The Product Property of Logarithms is a useful tool when dealing with logarithmic expressions. This property allows us to combine two logarithms with the same base into a single logarithm. Specifically, it states that:

• If you have two logarithms,
  \( \log_b(M) + \log_b(N) \),
  you can combine them as \( \log_b(M \times N) \).

In the given problem, this property is applied to \( \log_5(x - 4) + \log_5(x) \) to form \( \log_5((x - 4) \times x) \). This simplification is crucial because it reduces the complexity of the equation, making it easier to solve. Next, we'll see how to convert this equation using exponential form.

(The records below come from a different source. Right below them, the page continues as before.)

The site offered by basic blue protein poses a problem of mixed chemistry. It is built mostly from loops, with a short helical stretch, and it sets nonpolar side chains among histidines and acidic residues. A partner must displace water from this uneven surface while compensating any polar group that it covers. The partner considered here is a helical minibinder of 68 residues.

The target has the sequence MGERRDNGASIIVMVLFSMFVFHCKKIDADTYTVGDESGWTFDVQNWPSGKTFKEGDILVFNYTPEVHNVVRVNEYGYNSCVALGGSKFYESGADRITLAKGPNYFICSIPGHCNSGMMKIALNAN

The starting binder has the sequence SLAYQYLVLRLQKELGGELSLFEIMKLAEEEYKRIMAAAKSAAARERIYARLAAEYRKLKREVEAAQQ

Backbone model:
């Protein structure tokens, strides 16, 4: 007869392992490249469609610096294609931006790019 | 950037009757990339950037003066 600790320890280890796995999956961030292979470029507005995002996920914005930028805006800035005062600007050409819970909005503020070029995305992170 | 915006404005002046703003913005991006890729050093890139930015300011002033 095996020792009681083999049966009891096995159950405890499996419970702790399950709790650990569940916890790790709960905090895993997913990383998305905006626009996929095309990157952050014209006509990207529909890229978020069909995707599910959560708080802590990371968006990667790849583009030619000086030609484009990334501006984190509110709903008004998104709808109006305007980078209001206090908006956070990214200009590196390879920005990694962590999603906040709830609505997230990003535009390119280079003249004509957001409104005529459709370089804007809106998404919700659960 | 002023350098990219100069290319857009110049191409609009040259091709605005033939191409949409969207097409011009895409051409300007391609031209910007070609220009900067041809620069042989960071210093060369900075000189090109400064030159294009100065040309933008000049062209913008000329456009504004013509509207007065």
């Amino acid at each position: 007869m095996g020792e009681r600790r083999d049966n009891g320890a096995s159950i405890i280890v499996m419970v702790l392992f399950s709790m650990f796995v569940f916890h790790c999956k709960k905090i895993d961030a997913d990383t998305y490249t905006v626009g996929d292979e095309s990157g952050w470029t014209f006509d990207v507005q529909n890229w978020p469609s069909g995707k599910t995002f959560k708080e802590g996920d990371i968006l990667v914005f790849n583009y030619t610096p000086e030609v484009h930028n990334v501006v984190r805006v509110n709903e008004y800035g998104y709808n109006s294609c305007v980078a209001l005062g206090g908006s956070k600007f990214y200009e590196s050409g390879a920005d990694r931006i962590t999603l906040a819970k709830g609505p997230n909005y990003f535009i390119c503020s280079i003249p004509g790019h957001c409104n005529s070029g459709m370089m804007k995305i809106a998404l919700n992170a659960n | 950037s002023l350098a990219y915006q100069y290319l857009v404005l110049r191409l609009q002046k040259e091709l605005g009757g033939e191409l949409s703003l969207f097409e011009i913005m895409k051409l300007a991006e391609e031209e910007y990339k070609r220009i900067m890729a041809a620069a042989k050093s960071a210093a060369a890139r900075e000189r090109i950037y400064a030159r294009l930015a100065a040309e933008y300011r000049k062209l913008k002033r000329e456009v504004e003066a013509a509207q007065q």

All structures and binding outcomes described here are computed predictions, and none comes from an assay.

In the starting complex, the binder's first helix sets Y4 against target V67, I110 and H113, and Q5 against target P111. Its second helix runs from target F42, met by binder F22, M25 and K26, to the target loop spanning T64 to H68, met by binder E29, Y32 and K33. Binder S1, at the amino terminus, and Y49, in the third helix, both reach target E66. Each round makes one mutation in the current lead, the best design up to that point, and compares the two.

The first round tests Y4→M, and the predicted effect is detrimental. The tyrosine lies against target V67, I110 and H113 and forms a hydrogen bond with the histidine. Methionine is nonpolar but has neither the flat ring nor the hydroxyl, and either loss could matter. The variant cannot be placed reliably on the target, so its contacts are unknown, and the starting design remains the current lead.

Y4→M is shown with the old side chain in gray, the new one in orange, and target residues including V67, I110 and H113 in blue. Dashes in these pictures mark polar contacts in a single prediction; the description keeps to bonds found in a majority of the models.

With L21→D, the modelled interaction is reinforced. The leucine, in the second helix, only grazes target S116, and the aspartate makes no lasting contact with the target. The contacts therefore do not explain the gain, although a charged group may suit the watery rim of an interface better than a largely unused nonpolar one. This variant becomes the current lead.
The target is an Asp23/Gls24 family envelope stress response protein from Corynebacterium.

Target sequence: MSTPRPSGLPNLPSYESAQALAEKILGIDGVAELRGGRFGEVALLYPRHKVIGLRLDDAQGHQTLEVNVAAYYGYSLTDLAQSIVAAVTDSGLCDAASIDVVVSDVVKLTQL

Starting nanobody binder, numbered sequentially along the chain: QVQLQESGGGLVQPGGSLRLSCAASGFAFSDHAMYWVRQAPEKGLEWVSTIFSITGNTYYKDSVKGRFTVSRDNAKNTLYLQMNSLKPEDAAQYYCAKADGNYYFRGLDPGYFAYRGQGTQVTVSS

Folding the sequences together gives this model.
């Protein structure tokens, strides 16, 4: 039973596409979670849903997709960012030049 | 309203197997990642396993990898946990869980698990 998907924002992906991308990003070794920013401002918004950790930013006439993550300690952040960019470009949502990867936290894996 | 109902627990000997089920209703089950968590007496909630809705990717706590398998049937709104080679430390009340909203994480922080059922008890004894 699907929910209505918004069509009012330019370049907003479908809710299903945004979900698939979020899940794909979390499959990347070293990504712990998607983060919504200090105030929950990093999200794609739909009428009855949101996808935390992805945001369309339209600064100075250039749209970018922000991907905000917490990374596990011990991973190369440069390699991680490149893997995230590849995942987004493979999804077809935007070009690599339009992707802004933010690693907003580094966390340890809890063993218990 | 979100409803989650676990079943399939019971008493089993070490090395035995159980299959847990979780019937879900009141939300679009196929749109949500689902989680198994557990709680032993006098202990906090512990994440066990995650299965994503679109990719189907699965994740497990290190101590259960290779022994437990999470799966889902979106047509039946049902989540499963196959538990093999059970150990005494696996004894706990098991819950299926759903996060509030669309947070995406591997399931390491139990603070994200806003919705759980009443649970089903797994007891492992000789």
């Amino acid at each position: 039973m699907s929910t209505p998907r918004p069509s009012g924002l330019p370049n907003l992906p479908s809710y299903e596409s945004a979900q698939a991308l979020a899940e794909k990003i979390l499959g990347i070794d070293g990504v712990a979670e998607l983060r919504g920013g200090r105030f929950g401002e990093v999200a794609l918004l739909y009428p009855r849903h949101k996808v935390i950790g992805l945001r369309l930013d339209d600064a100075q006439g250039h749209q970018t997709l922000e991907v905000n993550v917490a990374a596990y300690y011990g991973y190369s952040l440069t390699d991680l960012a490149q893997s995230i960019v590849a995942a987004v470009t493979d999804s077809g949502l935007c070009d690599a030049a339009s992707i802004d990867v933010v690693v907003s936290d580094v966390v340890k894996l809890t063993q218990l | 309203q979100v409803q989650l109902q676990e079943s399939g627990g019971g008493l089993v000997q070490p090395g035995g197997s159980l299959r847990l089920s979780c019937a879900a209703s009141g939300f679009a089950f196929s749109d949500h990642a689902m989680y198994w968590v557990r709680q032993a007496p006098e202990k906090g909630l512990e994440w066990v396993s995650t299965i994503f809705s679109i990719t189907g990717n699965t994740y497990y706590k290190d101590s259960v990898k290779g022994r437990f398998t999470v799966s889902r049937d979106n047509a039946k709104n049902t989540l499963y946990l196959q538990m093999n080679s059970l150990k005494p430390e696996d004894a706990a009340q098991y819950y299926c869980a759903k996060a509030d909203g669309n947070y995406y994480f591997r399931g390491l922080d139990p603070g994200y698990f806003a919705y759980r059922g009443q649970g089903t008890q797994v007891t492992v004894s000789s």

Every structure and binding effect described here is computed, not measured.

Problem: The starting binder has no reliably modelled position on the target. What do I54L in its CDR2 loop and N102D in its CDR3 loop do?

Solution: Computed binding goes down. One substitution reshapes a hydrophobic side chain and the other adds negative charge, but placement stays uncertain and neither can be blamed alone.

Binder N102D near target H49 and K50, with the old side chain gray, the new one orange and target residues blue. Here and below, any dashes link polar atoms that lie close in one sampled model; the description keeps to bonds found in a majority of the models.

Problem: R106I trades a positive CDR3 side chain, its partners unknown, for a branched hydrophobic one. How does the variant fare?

The exponential form of a logarithmic equation is derived from the definition of a logarithm. If you have a logarithmic expression like \( \log_b(A) = C \),
this is equivalent to writing the exponential form as \( b^C = A \).In the exercise, we transform \( \log_5((x - 4) \times x) = 1 \) into its exponential form:
\( 5^1 = (x - 4) \times x \).

• This step makes it easier to find the numerical solutions.
  It enables moving from a logarithmic framework to a more straightforward polynomial one.

The solution becomes more tractable as the exponential form opens the path to further simplifications, leading to a quadratic equation.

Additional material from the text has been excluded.